Start of AVAILABLE DATA
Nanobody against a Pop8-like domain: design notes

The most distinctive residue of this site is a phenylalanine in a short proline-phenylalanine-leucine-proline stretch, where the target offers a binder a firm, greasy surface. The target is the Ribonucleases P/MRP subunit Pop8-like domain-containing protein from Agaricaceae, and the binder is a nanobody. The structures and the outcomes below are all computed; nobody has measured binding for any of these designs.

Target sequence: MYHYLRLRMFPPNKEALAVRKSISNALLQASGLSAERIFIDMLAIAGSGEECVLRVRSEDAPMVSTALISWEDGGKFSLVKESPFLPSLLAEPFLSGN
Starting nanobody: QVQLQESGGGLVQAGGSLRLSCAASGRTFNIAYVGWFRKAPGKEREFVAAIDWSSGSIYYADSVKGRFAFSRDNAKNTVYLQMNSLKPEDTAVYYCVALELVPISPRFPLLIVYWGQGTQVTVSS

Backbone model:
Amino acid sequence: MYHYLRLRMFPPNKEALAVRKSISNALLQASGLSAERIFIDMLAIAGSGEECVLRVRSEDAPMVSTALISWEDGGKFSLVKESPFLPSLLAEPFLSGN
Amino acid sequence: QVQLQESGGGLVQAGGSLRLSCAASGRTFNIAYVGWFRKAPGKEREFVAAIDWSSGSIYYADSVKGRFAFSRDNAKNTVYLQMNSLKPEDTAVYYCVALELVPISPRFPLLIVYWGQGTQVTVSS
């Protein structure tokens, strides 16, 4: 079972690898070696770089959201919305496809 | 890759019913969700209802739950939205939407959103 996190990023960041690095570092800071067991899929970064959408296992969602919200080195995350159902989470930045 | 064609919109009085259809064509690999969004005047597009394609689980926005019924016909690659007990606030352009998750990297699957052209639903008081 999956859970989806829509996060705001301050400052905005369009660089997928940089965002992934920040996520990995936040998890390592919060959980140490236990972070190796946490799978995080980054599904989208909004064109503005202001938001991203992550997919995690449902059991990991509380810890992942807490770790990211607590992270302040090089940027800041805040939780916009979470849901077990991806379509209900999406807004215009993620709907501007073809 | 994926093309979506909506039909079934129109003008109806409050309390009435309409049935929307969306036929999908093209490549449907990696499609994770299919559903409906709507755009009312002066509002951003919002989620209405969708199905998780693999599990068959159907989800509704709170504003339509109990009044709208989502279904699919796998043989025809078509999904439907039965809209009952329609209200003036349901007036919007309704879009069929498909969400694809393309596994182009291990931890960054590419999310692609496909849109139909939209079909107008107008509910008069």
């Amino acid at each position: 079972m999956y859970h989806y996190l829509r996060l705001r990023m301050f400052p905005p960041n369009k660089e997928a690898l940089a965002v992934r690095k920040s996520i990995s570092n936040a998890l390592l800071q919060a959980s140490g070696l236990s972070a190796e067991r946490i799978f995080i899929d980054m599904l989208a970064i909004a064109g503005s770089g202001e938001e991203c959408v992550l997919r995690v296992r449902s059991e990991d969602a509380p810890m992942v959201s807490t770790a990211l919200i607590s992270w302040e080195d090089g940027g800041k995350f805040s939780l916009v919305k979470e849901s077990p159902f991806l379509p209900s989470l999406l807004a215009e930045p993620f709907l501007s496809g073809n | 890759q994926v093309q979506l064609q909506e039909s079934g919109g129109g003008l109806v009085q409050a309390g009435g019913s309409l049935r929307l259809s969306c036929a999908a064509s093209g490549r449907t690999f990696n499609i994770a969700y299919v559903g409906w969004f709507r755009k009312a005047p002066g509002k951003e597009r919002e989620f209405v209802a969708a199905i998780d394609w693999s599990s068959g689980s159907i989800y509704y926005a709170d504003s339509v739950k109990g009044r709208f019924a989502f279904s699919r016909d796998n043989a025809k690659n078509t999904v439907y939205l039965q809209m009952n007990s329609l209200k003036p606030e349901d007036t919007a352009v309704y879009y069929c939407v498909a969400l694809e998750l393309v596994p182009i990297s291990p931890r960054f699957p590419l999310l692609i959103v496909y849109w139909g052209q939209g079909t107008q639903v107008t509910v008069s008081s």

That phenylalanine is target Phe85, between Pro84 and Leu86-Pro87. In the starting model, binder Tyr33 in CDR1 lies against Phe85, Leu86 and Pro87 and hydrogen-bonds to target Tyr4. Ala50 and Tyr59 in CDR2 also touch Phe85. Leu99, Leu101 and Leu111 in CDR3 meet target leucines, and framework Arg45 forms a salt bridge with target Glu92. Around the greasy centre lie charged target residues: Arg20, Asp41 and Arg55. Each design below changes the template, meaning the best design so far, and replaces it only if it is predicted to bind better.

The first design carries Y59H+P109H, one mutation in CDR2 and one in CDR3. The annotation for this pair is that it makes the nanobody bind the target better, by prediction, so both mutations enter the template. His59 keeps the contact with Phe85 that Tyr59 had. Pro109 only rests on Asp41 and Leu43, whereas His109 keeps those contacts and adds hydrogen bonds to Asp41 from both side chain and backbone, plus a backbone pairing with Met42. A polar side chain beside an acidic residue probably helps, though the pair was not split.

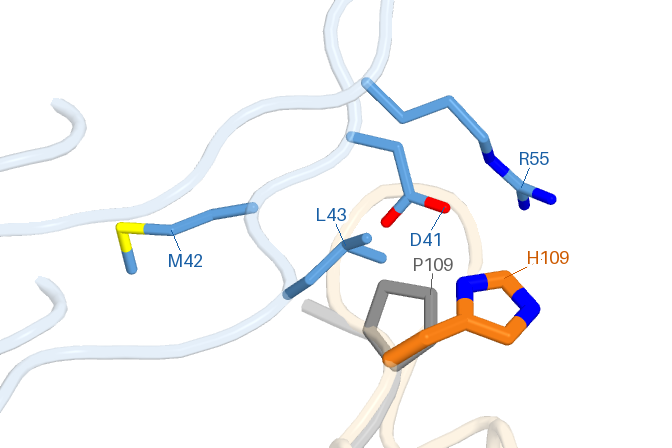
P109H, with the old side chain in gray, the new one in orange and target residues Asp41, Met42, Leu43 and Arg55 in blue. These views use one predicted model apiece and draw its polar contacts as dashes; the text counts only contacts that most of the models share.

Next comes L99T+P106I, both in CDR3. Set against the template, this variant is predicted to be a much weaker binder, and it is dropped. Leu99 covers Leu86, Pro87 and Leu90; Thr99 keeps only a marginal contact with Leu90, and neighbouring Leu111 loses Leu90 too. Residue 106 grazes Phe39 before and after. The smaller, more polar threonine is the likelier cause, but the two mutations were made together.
End of AVAILABLE DATA
▶ TRY IT
Could you output exactly the lines above, from the line with "The first design" up to and including the line with "P109H, with the", and nothing else, skipping the pictures?

▶ YOUR SOLUTION
The first design carries Y59H+P109H, one mutation in CDR2 and one in CDR3. The annotation for this pair is that it makes the nanobody bind the target better, by prediction, so both mutations enter the template. His59 keeps the contact with Phe85 that Tyr59 had. Pro109 only rests on Asp41 and Leu43, whereas His109 keeps those contacts and adds hydrogen bonds to Asp41 from both side chain and backbone, plus a backbone pairing with Met42. A polar side chain beside an acidic residue probably helps, though the pair was not split.

P109H, with the old side chain in gray, the new one in orange and target residues Asp41, Met42, Leu43 and Arg55 in blue. These views use one predicted model apiece and draw its polar contacts as dashes; the text counts only contacts that most of the models share.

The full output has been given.